Steve has also added a new kitchen tool to our collection. He helped out at our church yard sale last week and came home with this:
“Isn’t it cool?” He fingered the blade like the cackling witch who left bobby pins flying in one of my favorite Bugs Bunny episodes.
“Feel it. It’s really sharp," he said.
I gingerly ran my finger over the blade and it was indeed sharp – alarmingly so. It looked more like an instrument of murder than a useful item for our kitchen. “So, what would we do with that?" I asked.
“We could use it to chop the heads off fish. Or cut up a sheep,” he said.
Cut up a sheep? Like we are ever going to do that in our lifetime? (I might have laughed.)
“Or we could just hang it on the wall. It looks like an antique.”
Much better, except we haven’t actually hung it up, so it remains an ominous presence on our counter. Of course our 12-year old son, Tommy, was immediately attracted to the cleaver. I’m pretty sure that boy has never even noticed we own a coffee maker or a can opener, but the cleaver – oh yeah. He was right on it and held it up in a menacing way.
“Can I have this for my room?” he asked, fingering the blade. (Is this genetic, or just guys???)
My response: “Put that down! Right now!”
“But it would look so cool hanging on my wall.” He then rummaged through the junk drawer and found a much, much smaller cleaver. (Apparently he does know his way around the lesser used, more eclectic kitchen implements.) “Can I have this one?”
Uh, no. Around this time our 15-year old daughter, Julie, came into the kitchen and picked up the offending cleaver. She and Tommy proceeded to clash "swords" with the big and small cleavers.
If you look close at the smaller cleaver, those shiny spots are from the battle of siblings in the kitchen.
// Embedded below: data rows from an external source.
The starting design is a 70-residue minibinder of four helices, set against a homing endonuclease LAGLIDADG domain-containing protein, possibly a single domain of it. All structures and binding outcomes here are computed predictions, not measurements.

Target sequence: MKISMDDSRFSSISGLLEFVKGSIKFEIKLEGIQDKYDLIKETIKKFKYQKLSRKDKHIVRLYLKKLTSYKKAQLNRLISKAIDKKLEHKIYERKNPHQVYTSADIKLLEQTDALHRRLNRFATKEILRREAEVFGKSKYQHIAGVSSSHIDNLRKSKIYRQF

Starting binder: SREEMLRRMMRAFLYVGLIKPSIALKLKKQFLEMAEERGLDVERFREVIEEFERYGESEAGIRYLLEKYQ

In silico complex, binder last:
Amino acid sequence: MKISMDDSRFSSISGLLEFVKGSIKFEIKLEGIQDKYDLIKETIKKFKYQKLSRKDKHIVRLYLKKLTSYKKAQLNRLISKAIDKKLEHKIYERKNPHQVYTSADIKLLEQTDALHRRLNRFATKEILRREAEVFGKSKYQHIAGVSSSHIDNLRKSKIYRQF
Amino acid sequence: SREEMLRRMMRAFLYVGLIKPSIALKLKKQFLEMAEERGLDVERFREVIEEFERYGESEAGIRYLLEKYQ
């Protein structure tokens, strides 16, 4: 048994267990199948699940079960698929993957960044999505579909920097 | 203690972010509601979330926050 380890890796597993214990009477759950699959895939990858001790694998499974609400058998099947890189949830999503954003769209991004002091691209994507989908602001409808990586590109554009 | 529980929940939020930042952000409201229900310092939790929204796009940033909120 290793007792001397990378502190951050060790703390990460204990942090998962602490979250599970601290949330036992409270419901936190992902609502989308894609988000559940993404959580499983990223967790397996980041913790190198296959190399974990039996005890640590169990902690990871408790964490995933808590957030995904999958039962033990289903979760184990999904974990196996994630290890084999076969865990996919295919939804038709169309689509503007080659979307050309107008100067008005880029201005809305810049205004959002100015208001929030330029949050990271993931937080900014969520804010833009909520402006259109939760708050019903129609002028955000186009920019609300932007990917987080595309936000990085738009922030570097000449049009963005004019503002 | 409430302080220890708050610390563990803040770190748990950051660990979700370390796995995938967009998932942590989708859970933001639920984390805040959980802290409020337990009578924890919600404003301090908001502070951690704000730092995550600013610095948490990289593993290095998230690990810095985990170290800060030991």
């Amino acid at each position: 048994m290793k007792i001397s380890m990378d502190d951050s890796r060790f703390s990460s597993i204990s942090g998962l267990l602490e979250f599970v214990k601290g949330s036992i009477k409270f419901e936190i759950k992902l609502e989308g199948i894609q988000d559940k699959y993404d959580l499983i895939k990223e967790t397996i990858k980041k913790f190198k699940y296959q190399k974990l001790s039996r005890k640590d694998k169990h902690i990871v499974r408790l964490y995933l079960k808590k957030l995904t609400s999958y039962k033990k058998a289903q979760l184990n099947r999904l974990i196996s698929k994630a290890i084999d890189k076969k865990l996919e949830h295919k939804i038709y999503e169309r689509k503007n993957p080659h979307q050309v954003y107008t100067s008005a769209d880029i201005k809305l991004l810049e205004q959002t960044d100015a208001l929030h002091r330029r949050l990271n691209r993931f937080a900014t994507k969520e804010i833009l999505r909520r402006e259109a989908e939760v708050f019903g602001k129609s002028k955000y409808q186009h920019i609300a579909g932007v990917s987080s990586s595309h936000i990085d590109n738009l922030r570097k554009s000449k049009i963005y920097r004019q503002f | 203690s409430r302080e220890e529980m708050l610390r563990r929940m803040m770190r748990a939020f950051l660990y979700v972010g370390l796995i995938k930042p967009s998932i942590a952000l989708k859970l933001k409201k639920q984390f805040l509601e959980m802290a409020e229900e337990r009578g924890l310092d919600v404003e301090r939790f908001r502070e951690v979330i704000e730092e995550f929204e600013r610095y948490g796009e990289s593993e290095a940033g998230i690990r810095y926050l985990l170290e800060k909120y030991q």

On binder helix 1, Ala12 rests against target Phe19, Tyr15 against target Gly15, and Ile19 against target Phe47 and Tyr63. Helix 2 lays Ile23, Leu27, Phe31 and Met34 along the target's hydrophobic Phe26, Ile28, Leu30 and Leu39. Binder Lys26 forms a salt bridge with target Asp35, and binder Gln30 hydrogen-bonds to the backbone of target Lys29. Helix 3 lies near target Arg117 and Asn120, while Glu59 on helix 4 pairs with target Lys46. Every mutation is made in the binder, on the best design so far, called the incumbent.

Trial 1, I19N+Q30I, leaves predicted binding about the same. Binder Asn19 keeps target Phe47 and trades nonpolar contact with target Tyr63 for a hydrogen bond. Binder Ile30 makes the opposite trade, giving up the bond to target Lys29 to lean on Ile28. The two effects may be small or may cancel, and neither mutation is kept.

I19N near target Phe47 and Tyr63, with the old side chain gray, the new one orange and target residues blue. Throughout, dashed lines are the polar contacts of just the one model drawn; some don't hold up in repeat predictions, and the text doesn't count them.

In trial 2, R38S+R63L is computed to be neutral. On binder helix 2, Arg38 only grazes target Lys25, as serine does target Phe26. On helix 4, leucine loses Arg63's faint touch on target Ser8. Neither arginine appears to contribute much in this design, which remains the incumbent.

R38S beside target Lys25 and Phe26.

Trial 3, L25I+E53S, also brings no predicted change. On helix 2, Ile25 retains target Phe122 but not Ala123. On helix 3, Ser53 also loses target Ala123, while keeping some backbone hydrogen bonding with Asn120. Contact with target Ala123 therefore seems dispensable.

Mystery solved: it’s genetic – and not from me…
Mediterranean Style Striped Bass
4 serving size filets of striped bass
1 tablespoon olive oil
1 large onion, cut in half and sliced on the bias
1 fennel bulb, frond and root cut off, then slice the bulb
25 grape tomatoes
25 calamata olives, pitted
1/4 cup vegetable or fish stock
1 teaspoon fresh basil, chopped
1 teaspoon fresh oregano, chopped
Salt and pepper to taste
Heat olive oil in heavy pan with metal or oven proof handle. Add onion and fennel and sauté until just slightly soft. Nestle fish filets into the pan and add olives, grape tomatoes, stock, basil, oregano, salt and pepper. Heat until liquid begins to boil and then put in oven preheated to 350 degrees. Bake for 15 to 20 minutes or until fish is flaky. Divide ingredients into four wide soup bowls and pour broth over each. Serve with crusty bread to dip in broth.